### WHAT YOU NEED TO DO
What you need to produce from the material below is an exact transcription of the lines from the one with "Starting nanobody, numbered" through the one with "structure tokens, strides", both included, and no other line.

### RECORDS FOR THIS TASK
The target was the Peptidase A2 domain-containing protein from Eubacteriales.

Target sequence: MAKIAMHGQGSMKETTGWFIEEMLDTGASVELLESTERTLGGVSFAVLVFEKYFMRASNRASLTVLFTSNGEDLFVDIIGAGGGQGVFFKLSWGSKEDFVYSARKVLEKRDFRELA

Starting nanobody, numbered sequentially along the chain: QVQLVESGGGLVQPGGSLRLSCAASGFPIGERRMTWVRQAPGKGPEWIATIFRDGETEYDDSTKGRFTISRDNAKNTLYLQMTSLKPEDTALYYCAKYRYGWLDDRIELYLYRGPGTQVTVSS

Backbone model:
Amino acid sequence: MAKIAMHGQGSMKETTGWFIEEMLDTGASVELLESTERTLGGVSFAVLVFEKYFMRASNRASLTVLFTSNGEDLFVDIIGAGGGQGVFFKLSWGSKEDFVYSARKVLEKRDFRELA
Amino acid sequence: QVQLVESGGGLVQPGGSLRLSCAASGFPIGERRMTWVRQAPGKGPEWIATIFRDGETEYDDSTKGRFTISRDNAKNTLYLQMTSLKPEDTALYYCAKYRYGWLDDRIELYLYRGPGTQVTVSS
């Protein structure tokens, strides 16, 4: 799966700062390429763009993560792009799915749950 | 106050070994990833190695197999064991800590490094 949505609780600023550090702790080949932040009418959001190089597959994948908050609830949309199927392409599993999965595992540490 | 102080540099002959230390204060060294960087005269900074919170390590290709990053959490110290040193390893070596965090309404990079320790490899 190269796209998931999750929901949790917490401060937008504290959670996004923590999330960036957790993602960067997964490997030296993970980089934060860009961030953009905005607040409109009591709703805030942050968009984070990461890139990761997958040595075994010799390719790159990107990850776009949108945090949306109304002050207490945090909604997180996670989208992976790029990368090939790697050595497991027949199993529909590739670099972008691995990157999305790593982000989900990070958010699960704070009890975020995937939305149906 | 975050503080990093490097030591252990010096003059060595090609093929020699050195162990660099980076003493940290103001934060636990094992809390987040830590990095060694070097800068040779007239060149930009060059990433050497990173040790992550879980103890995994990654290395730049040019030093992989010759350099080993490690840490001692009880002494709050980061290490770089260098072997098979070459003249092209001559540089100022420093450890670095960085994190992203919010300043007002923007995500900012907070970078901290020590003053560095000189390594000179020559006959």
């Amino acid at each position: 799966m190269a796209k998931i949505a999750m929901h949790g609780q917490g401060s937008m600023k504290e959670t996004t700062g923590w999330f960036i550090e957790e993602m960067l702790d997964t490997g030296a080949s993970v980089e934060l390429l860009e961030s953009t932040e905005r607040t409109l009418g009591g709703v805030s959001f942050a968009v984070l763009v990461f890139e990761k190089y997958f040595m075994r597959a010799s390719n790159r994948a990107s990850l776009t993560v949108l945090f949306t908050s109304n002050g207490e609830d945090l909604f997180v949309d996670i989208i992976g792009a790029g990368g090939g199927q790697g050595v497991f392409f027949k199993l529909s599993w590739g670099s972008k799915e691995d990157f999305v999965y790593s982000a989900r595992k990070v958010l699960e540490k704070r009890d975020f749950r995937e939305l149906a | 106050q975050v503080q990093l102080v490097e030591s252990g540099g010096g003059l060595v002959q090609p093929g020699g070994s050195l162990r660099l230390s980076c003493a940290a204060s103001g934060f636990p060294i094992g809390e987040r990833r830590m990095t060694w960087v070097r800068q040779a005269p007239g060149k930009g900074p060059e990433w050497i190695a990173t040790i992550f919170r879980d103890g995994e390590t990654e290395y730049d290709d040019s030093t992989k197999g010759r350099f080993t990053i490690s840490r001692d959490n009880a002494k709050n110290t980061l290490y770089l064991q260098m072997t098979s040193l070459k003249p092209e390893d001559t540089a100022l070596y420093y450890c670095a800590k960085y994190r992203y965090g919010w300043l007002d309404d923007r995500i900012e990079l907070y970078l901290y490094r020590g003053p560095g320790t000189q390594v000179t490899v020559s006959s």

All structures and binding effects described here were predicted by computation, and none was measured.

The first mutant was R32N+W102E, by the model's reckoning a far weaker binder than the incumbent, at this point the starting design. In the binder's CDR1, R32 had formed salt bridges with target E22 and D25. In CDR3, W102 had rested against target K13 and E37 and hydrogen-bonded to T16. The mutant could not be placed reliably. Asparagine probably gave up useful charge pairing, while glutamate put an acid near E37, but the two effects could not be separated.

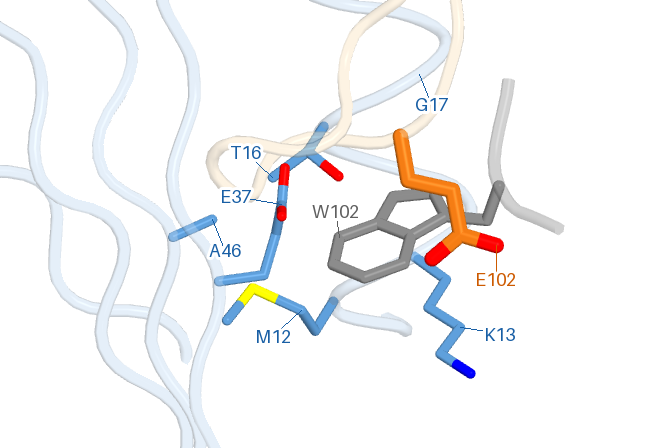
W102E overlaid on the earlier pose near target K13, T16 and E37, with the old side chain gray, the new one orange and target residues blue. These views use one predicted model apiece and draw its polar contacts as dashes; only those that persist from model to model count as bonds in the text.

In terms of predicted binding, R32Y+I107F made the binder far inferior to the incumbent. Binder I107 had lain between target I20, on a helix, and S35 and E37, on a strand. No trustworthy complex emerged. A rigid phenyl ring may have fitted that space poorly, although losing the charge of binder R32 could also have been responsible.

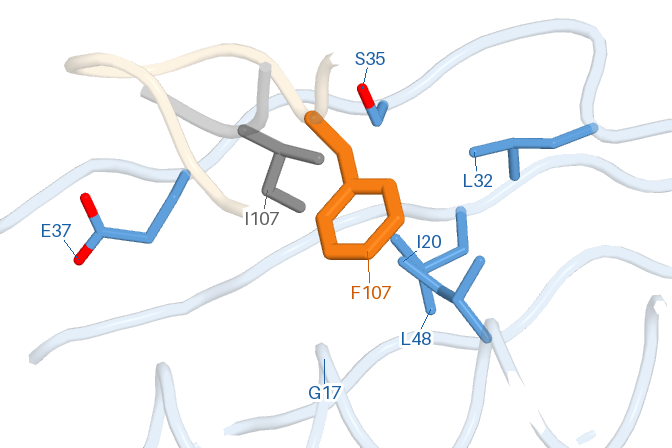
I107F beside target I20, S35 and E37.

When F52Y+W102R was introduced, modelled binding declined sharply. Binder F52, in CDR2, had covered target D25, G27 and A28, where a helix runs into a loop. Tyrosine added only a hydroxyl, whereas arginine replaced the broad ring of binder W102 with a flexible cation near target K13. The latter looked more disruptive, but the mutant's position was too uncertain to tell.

### SOLUTION TO THIS TASK
Starting nanobody, numbered sequentially along the chain: QVQLVESGGGLVQPGGSLRLSCAASGFPIGERRMTWVRQAPGKGPEWIATIFRDGETEYDDSTKGRFTISRDNAKNTLYLQMTSLKPEDTALYYCAKYRYGWLDDRIELYLYRGPGTQVTVSS

Backbone model:
Amino acid sequence: MAKIAMHGQGSMKETTGWFIEEMLDTGASVELLESTERTLGGVSFAVLVFEKYFMRASNRASLTVLFTSNGEDLFVDIIGAGGGQGVFFKLSWGSKEDFVYSARKVLEKRDFRELA
Amino acid sequence: QVQLVESGGGLVQPGGSLRLSCAASGFPIGERRMTWVRQAPGKGPEWIATIFRDGETEYDDSTKGRFTISRDNAKNTLYLQMTSLKPEDTALYYCAKYRYGWLDDRIELYLYRGPGTQVTVSS
């Protein structure tokens, strides 16, 4: 799966700062390429763009993560792009799915749950 | 106050070994990833190695197999064991800590490094 949505609780600023550090702790080949932040009418959001190089597959994948908050609830949309199927392409599993999965595992540490 | 102080540099002959230390204060060294960087005269900074919170390590290709990053959490110290040193390893070596965090309404990079320790490899 190269796209998931999750929901949790917490401060937008504290959670996004923590999330960036957790993602960067997964490997030296993970980089934060860009961030953009905005607040409109009591709703805030942050968009984070990461890139990761997958040595075994010799390719790159990107990850776009949108945090949306109304002050207490945090909604997180996670989208992976790029990368090939790697050595497991027949199993529909590739670099972008691995990157999305790593982000989900990070958010699960704070009890975020995937939305149906 | 975050503080990093490097030591252990010096003059060595090609093929020699050195162990660099980076003493940290103001934060636990094992809390987040830590990095060694070097800068040779007239060149930009060059990433050497990173040790992550879980103890995994990654290395730049040019030093992989010759350099080993490690840490001692009880002494709050980061290490770089260098072997098979070459003249092209001559540089100022420093450890670095960085994190992203919010300043007002923007995500900012907070970078901290020590003053560095000189390594000179020559006959």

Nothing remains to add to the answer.